What is needed: Only the text of the entries below should be returned, exactly as given, without pictures.

Input data:
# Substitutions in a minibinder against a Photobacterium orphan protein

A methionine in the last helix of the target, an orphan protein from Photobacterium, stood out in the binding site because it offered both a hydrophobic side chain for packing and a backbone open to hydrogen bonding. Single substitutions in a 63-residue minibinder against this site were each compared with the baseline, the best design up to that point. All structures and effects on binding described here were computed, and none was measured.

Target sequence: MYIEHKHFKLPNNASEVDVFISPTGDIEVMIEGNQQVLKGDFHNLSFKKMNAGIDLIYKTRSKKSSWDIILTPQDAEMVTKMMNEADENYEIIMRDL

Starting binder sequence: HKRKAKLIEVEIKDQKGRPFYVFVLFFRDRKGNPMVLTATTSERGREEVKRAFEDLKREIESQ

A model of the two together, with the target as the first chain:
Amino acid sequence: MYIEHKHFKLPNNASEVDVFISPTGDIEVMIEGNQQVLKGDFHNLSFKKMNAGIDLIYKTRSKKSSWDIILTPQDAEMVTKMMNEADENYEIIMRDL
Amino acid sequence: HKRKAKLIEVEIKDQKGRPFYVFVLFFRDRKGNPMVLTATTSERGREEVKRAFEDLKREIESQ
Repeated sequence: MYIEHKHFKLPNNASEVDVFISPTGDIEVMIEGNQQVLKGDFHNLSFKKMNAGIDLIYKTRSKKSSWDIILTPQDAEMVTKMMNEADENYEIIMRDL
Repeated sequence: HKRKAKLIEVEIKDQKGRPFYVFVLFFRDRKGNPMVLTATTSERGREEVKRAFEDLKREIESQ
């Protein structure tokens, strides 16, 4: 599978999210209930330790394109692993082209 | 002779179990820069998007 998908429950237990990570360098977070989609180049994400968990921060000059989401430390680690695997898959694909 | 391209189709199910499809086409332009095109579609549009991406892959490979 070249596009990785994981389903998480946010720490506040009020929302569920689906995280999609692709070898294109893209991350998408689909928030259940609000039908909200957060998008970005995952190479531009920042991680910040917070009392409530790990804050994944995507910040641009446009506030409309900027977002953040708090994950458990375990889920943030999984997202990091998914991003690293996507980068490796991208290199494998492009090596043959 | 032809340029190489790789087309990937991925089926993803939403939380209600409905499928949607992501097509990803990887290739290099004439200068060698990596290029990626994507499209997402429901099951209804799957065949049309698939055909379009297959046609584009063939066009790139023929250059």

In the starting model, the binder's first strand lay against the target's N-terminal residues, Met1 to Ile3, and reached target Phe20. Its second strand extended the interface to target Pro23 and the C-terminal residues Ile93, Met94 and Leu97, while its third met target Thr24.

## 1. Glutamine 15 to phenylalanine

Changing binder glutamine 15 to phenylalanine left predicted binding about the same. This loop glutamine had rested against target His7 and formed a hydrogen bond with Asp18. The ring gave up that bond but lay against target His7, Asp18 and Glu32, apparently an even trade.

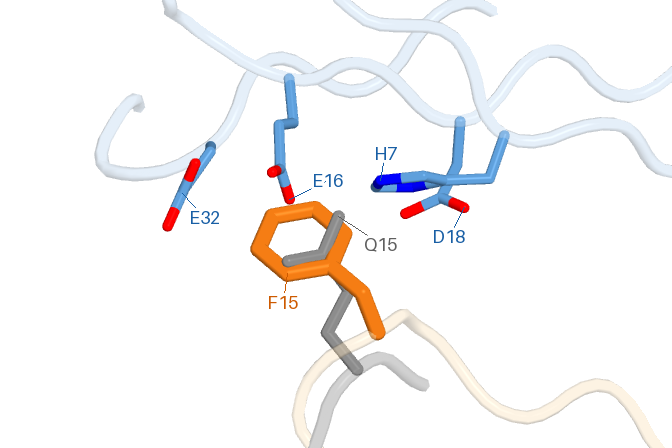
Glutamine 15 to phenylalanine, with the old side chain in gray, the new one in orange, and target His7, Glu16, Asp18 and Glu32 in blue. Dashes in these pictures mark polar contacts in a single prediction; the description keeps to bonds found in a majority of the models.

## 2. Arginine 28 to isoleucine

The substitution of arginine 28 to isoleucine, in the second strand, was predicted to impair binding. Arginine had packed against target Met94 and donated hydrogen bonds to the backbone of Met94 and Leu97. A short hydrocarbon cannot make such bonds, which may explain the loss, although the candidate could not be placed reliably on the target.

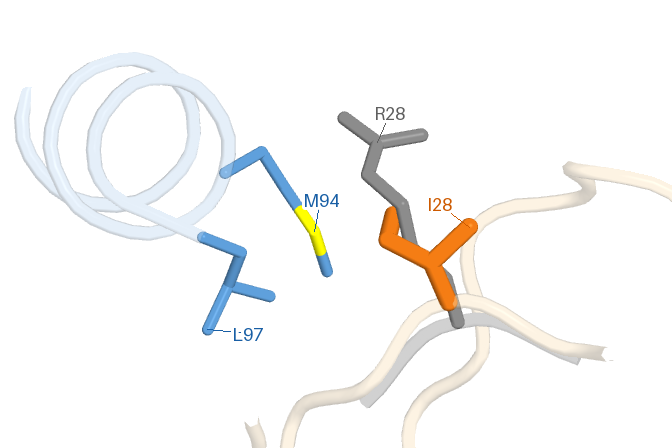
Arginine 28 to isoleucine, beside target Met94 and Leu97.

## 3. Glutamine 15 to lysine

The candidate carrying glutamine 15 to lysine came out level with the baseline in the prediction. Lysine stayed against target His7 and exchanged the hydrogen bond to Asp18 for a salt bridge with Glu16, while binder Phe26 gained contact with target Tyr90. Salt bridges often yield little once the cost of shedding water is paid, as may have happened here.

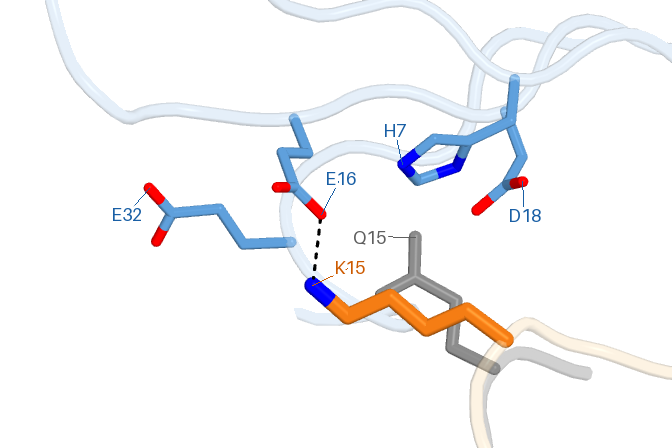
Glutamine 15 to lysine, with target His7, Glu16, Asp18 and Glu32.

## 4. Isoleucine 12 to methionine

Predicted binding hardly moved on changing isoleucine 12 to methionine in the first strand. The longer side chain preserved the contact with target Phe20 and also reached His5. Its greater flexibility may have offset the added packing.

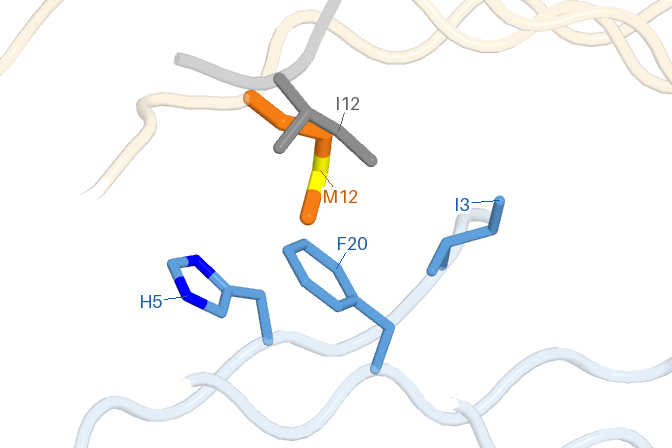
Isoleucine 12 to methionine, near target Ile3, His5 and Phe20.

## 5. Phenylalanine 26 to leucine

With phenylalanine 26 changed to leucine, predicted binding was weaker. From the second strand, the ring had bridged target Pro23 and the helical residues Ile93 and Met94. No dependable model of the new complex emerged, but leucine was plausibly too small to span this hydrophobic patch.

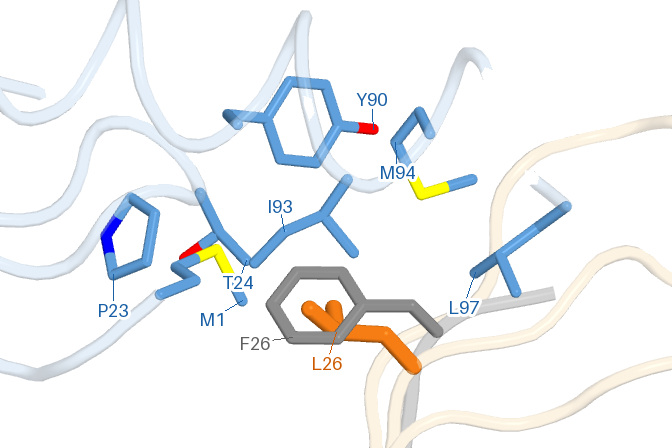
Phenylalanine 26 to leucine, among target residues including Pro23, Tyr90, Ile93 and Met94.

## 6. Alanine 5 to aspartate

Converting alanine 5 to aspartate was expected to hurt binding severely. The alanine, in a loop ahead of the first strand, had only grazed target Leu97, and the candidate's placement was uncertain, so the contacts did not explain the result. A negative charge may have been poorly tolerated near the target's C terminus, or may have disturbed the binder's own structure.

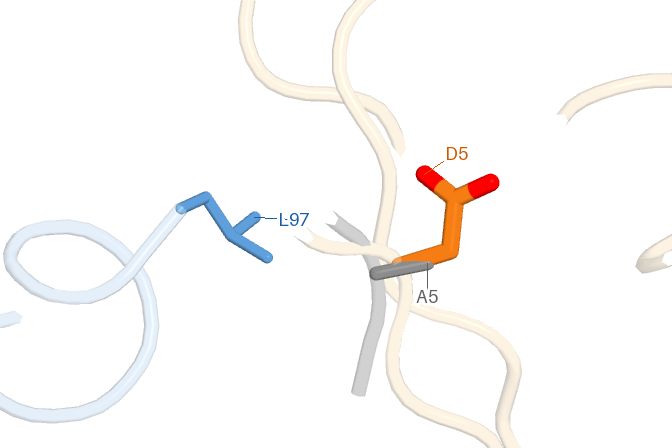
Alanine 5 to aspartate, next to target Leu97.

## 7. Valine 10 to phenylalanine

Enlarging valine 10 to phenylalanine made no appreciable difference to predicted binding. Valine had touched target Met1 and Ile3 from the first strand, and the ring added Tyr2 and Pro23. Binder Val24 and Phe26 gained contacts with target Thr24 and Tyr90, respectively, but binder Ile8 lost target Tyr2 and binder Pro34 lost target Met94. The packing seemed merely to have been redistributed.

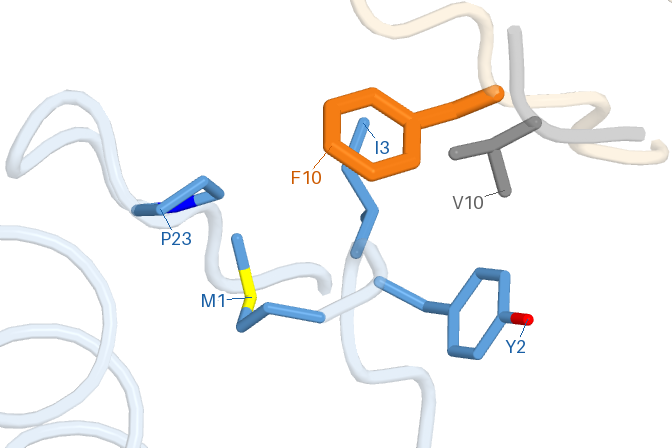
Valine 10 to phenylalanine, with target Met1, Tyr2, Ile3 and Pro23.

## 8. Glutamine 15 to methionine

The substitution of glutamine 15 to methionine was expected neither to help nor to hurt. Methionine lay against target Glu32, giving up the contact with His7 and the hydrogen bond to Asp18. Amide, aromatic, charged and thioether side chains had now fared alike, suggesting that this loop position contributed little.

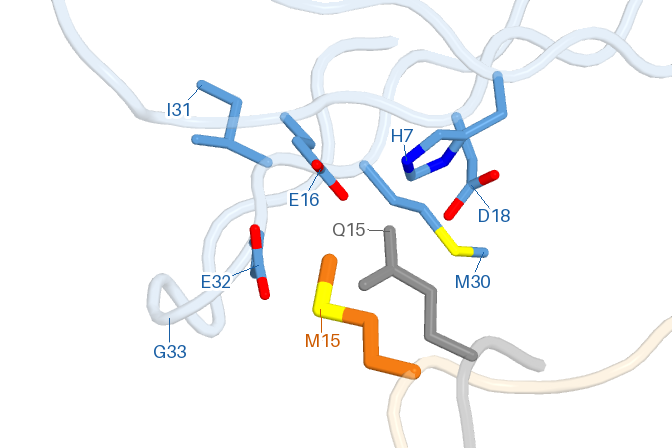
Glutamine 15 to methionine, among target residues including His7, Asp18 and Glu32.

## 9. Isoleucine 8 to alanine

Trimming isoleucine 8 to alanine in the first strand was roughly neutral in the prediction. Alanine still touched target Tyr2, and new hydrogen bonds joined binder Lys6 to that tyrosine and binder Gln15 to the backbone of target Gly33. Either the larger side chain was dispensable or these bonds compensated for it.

Exercise solution:
# Substitutions in a minibinder against a Photobacterium orphan protein

A methionine in the last helix of the target, an orphan protein from Photobacterium, stood out in the binding site because it offered both a hydrophobic side chain for packing and a backbone open to hydrogen bonding. Single substitutions in a 63-residue minibinder against this site were each compared with the baseline, the best design up to that point. All structures and effects on binding described here were computed, and none was measured.

Target sequence: MYIEHKHFKLPNNASEVDVFISPTGDIEVMIEGNQQVLKGDFHNLSFKKMNAGIDLIYKTRSKKSSWDIILTPQDAEMVTKMMNEADENYEIIMRDL

Starting binder sequence: HKRKAKLIEVEIKDQKGRPFYVFVLFFRDRKGNPMVLTATTSERGREEVKRAFEDLKREIESQ

A model of the two together, with the target as the first chain:
Amino acid sequence: MYIEHKHFKLPNNASEVDVFISPTGDIEVMIEGNQQVLKGDFHNLSFKKMNAGIDLIYKTRSKKSSWDIILTPQDAEMVTKMMNEADENYEIIMRDL
Amino acid sequence: HKRKAKLIEVEIKDQKGRPFYVFVLFFRDRKGNPMVLTATTSERGREEVKRAFEDLKREIESQ
Repeated sequence: MYIEHKHFKLPNNASEVDVFISPTGDIEVMIEGNQQVLKGDFHNLSFKKMNAGIDLIYKTRSKKSSWDIILTPQDAEMVTKMMNEADENYEIIMRDL
Repeated sequence: HKRKAKLIEVEIKDQKGRPFYVFVLFFRDRKGNPMVLTATTSERGREEVKRAFEDLKREIESQ
């Protein structure tokens, strides 16, 4: 599978999210209930330790394109692993082209 | 002779179990820069998007 998908429950237990990570360098977070989609180049994400968990921060000059989401430390680690695997898959694909 | 391209189709199910499809086409332009095109579609549009991406892959490979 070249596009990785994981389903998480946010720490506040009020929302569920689906995280999609692709070898294109893209991350998408689909928030259940609000039908909200957060998008970005995952190479531009920042991680910040917070009392409530790990804050994944995507910040641009446009506030409309900027977002953040708090994950458990375990889920943030999984997202990091998914991003690293996507980068490796991208290199494998492009090596043959 | 032809340029190489790789087309990937991925089926993803939403939380209600409905499928949607992501097509990803990887290739290099004439200068060698990596290029990626994507499209997402429901099951209804799957065949049309698939055909379009297959046609584009063939066009790139023929250059």

In the starting model, the binder's first strand lay against the target's N-terminal residues, Met1 to Ile3, and reached target Phe20. Its second strand extended the interface to target Pro23 and the C-terminal residues Ile93, Met94 and Leu97, while its third met target Thr24.

## 1. Glutamine 15 to phenylalanine

Changing binder glutamine 15 to phenylalanine left predicted binding about the same. This loop glutamine had rested against target His7 and formed a hydrogen bond with Asp18. The ring gave up that bond but lay against target His7, Asp18 and Glu32, apparently an even trade.

Glutamine 15 to phenylalanine, with the old side chain in gray, the new one in orange, and target His7, Glu16, Asp18 and Glu32 in blue. Dashes in these pictures mark polar contacts in a single prediction; the description keeps to bonds found in a majority of the models.

## 2. Arginine 28 to isoleucine

The substitution of arginine 28 to isoleucine, in the second strand, was predicted to impair binding. Arginine had packed against target Met94 and donated hydrogen bonds to the backbone of Met94 and Leu97. A short hydrocarbon cannot make such bonds, which may explain the loss, although the candidate could not be placed reliably on the target.

Arginine 28 to isoleucine, beside target Met94 and Leu97.

## 3. Glutamine 15 to lysine

The candidate carrying glutamine 15 to lysine came out level with the baseline in the prediction. Lysine stayed against target His7 and exchanged the hydrogen bond to Asp18 for a salt bridge with Glu16, while binder Phe26 gained contact with target Tyr90. Salt bridges often yield little once the cost of shedding water is paid, as may have happened here.

Glutamine 15 to lysine, with target His7, Glu16, Asp18 and Glu32.

## 4. Isoleucine 12 to methionine

Predicted binding hardly moved on changing isoleucine 12 to methionine in the first strand. The longer side chain preserved the contact with target Phe20 and also reached His5. Its greater flexibility may have offset the added packing.

Isoleucine 12 to methionine, near target Ile3, His5 and Phe20.

## 5. Phenylalanine 26 to leucine

With phenylalanine 26 changed to leucine, predicted binding was weaker. From the second strand, the ring had bridged target Pro23 and the helical residues Ile93 and Met94. No dependable model of the new complex emerged, but leucine was plausibly too small to span this hydrophobic patch.

Phenylalanine 26 to leucine, among target residues including Pro23, Tyr90, Ile93 and Met94.

## 6. Alanine 5 to aspartate

Converting alanine 5 to aspartate was expected to hurt binding severely. The alanine, in a loop ahead of the first strand, had only grazed target Leu97, and the candidate's placement was uncertain, so the contacts did not explain the result. A negative charge may have been poorly tolerated near the target's C terminus, or may have disturbed the binder's own structure.

Alanine 5 to aspartate, next to target Leu97.

## 7. Valine 10 to phenylalanine

Enlarging valine 10 to phenylalanine made no appreciable difference to predicted binding. Valine had touched target Met1 and Ile3 from the first strand, and the ring added Tyr2 and Pro23. Binder Val24 and Phe26 gained contacts with target Thr24 and Tyr90, respectively, but binder Ile8 lost target Tyr2 and binder Pro34 lost target Met94. The packing seemed merely to have been redistributed.

Valine 10 to phenylalanine, with target Met1, Tyr2, Ile3 and Pro23.

## 8. Glutamine 15 to methionine

The substitution of glutamine 15 to methionine was expected neither to help nor to hurt. Methionine lay against target Glu32, giving up the contact with His7 and the hydrogen bond to Asp18. Amide, aromatic, charged and thioether side chains had now fared alike, suggesting that this loop position contributed little.

Glutamine 15 to methionine, among target residues including His7, Asp18 and Glu32.

## 9. Isoleucine 8 to alanine

Trimming isoleucine 8 to alanine in the first strand was roughly neutral in the prediction. Alanine still touched target Tyr2, and new hydrogen bonds joined binder Lys6 to that tyrosine and binder Gln15 to the backbone of target Gly33. Either the larger side chain was dispensable or these bonds compensated for it.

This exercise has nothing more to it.